7. A second point raised by Mr. Ramachandra Aiyar is that we can go into the validity of the order of the Cochin Government in so far as it affects an institution in British territory and if we find it not justified, refuse to recognize it in so far as it is sought to be applied to the Pudukode Devaswom. This contention raises interesting questions of Private International Law and has been ably argued on both sides.

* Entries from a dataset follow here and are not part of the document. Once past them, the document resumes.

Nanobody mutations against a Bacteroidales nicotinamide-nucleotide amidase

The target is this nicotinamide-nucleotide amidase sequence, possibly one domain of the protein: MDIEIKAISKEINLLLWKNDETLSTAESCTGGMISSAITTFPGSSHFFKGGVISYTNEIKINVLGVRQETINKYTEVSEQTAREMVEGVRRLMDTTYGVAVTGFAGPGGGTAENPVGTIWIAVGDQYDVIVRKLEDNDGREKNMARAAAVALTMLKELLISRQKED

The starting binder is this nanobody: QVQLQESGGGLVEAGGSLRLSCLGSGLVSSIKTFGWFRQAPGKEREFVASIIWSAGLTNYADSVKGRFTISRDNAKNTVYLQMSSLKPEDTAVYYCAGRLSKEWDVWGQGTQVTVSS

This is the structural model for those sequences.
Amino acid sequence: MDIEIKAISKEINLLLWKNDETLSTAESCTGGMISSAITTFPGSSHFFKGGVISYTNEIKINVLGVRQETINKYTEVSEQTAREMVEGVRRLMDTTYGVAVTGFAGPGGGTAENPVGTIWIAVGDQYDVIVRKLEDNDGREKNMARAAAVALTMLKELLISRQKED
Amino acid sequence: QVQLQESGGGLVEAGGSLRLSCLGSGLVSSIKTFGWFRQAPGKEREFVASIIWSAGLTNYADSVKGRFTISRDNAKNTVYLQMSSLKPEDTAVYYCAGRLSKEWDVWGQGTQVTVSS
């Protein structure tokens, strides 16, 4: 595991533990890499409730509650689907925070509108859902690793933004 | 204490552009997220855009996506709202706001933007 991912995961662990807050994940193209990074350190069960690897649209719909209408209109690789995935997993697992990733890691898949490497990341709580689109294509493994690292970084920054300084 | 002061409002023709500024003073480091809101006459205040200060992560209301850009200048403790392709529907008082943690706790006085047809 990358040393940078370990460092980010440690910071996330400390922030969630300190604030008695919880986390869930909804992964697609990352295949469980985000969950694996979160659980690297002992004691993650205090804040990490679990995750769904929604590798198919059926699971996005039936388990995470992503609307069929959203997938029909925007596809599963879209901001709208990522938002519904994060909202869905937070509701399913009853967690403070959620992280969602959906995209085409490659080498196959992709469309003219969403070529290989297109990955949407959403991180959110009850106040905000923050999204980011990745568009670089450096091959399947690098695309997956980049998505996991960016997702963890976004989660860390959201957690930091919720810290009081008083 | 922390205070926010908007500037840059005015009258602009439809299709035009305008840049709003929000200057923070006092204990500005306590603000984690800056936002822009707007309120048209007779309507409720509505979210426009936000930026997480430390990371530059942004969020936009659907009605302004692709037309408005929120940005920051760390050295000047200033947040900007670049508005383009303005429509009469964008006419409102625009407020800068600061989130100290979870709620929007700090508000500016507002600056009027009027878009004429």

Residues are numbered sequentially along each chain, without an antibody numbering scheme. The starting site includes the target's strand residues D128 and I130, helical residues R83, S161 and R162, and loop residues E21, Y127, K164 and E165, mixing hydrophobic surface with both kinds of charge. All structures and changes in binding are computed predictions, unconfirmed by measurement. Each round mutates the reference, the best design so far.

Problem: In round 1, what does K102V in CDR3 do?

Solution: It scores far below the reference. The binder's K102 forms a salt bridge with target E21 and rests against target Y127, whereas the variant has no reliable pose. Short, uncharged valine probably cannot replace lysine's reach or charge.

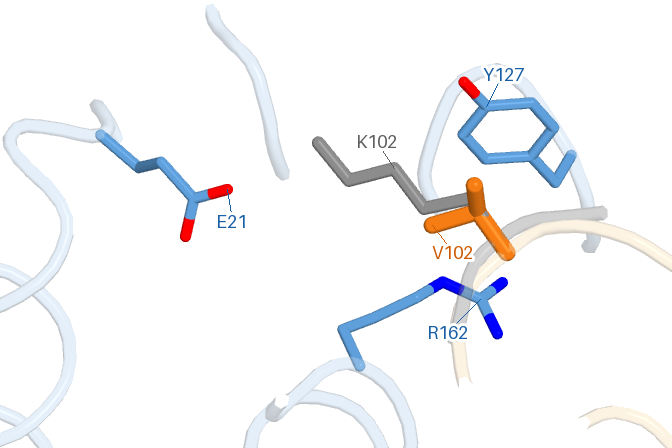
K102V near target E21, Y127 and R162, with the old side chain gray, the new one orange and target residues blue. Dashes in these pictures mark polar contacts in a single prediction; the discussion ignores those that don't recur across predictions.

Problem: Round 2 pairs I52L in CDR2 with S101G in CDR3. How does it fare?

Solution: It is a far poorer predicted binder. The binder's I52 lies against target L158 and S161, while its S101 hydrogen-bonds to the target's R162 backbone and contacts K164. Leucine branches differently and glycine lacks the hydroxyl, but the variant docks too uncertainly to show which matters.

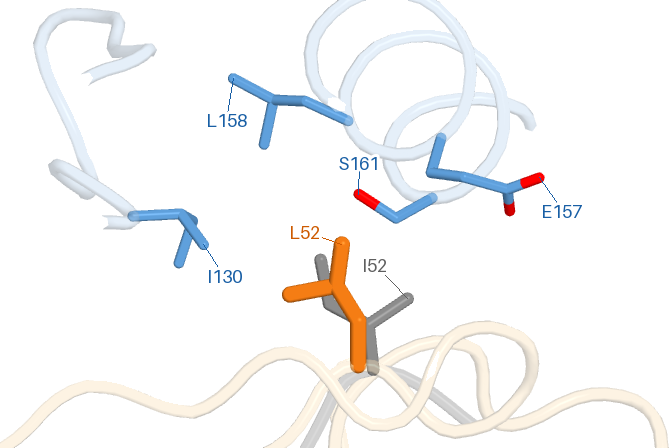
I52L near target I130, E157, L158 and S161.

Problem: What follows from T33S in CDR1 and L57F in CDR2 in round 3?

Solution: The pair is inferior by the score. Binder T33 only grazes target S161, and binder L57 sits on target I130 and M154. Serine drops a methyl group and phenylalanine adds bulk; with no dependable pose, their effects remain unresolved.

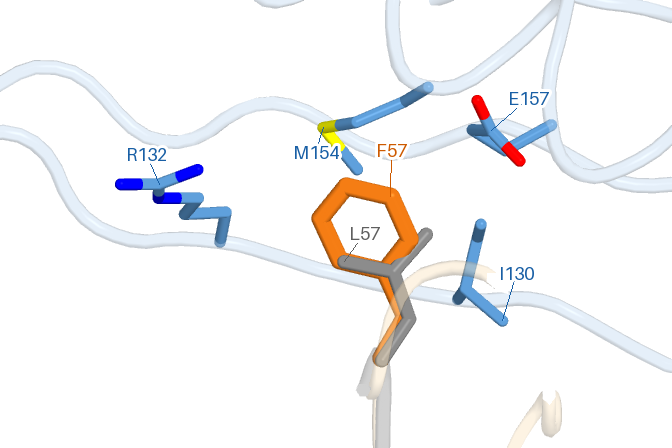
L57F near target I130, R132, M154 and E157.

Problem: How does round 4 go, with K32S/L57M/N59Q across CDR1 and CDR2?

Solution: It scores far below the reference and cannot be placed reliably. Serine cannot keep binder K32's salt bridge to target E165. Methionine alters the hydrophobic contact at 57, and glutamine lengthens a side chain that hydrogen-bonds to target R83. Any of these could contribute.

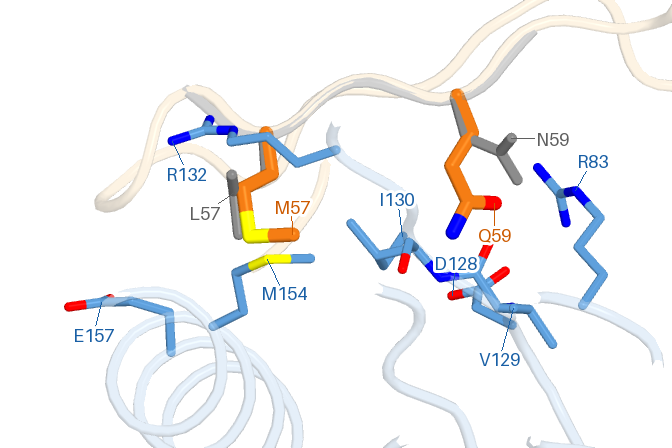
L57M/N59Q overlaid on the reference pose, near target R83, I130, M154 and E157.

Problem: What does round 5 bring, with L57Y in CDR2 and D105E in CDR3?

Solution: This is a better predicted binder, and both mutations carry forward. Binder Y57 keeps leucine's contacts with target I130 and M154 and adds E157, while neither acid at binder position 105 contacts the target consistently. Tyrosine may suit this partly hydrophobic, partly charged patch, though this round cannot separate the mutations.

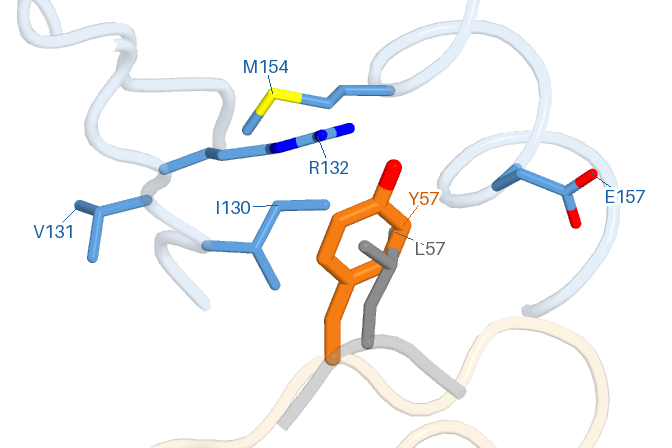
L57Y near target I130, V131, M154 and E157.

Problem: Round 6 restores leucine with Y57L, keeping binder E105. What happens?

But in the view taken by us, it need not be pursued.
8. I agree with the order proposed by my learned brother regarding substitution.
9. I agree that whatever may be the exact effect of the order of the Cochin Government on the position and rights of Narayan Bharati in the Naduvil Mutt, it has not been proved that according to the usage of the Pudukode Devaswom he has been divested of the office of trustee of that Devaswom. He must therefore be recognised as trustee of the Devaswom entitled to conduct litigation on its behalf. This petition must be dismissed with cost.
10. Respondent, Narayana Bharati, will be substituted for petitioner as appellant in Second Appeal No. 1080 of 1922.